It's a killer app. Examples of how tor return a success and failure are as follows
def foo1 : ValidationNEL[String, Int] = 1.success
def foo2 : ValidationNEL[String, Double] = "some error msg".failNel
Can't you just combine the iterators together and then take the first element? Something like:
scala> def validate1: Option[String] = {println("1"); None}
scala> def validate2: Option[String] = {println("2"); Some("error")}
scala> def validate3: Option[String] = {println("3"); None}
scala> (validate1.iterator ++ validate2.iterator ++ validate3.iterator).next
1
2
res5: String = error
I think you might benefit from using Lift's Box, which has Full (i.e. Some), Empty (i.e. None) and Failure (an Empty with a reason why it's empty and that can be chained). David Pollak has a good blog post introducing it. In short, you might do something like this (not tested):
def validate1: Box[String]
def validate2: Box[String]
def validate3: Box[String]
val validation = for (
validation1 <- validate1 ?~ "error message 1"
validation2 <- validate2 ?~ "error message 2"
validation3 <- validate3 ?~ "error message 3"
) yield "overall success message"
This isn't any shorter than the original example but it's, in my opinion, a bit more logical, with the result of a successful validation in a Full and a failed validation in Failure.

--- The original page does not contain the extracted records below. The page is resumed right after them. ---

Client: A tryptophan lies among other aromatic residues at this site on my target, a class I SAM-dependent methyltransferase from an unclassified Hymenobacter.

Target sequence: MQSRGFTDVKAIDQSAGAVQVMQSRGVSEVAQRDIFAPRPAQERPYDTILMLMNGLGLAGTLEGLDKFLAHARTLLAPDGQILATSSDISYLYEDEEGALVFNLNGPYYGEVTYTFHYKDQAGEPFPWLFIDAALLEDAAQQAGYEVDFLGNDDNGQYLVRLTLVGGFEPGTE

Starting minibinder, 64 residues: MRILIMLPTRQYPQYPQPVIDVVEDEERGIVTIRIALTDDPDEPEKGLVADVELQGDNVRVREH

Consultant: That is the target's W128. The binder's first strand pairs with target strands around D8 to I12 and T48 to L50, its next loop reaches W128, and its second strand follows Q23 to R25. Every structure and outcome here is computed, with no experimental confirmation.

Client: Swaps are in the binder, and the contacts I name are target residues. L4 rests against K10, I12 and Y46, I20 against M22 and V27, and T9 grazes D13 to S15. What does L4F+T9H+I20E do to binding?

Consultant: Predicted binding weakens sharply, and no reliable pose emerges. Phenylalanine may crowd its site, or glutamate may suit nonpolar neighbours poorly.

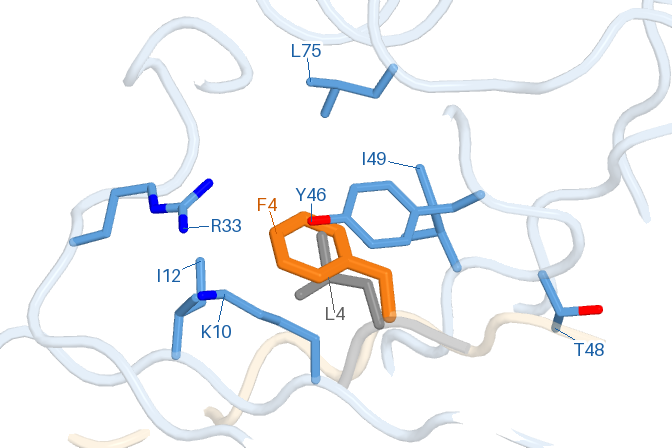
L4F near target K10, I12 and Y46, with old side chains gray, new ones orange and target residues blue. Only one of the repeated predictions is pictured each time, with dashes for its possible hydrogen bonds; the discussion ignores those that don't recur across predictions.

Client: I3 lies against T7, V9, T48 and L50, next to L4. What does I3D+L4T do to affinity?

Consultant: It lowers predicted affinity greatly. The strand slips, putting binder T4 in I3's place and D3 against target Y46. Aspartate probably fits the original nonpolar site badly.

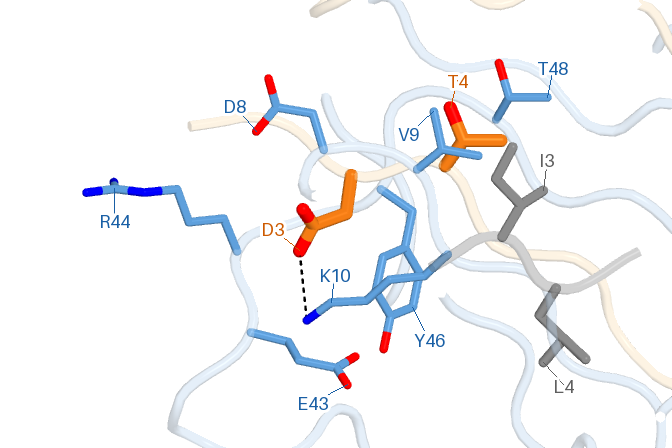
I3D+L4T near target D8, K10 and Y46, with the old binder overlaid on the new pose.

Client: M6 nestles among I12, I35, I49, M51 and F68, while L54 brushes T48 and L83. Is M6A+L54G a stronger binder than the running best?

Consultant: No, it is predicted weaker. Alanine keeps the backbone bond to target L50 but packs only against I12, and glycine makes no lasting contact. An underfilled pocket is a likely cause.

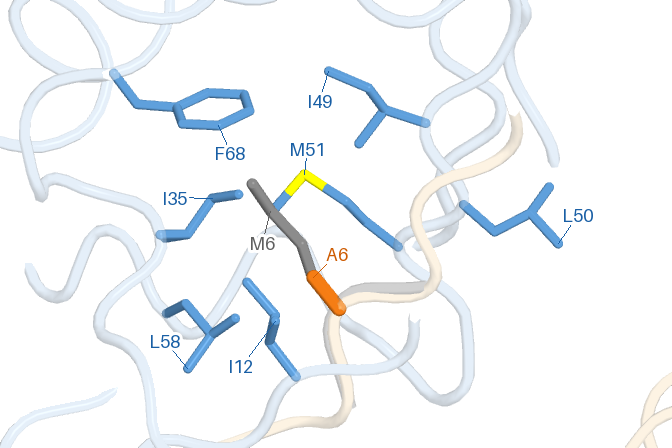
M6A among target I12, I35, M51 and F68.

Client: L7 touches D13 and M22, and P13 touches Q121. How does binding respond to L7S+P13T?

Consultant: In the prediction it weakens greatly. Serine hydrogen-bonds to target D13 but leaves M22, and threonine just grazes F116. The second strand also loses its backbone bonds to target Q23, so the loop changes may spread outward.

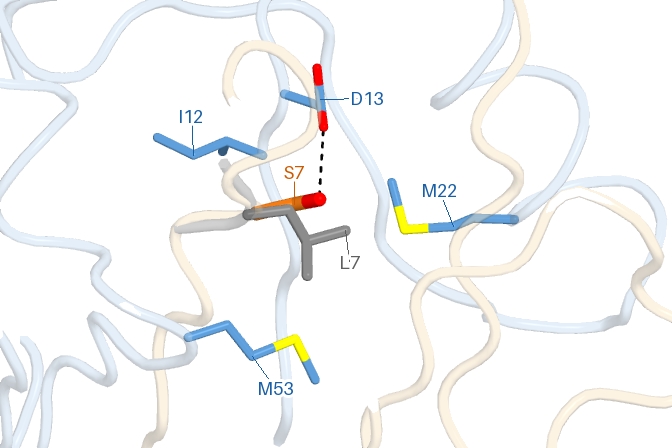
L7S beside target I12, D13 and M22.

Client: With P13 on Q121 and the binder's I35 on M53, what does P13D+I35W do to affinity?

However, we can get smaller. First, since our validation function return Box[String], they can return Failures themselves and we don't need to transform Empty to Failure ourselves:
val validation = for (
validation1 <- validate1
validation2 <- validate2
validation3 <- validate3
) yield "overall success message"
But, Box also has an or method that returns the same Box if it is Full or the other Box if it is not. This would give us:
val validation = validate1 or validate2 or validate3
However, that line stops at the first validation success, not the first failure. It might make sense to make another method that does what you want (perhaps called unless?) though I can't say that it would really be much more useful than the for comprehension approach.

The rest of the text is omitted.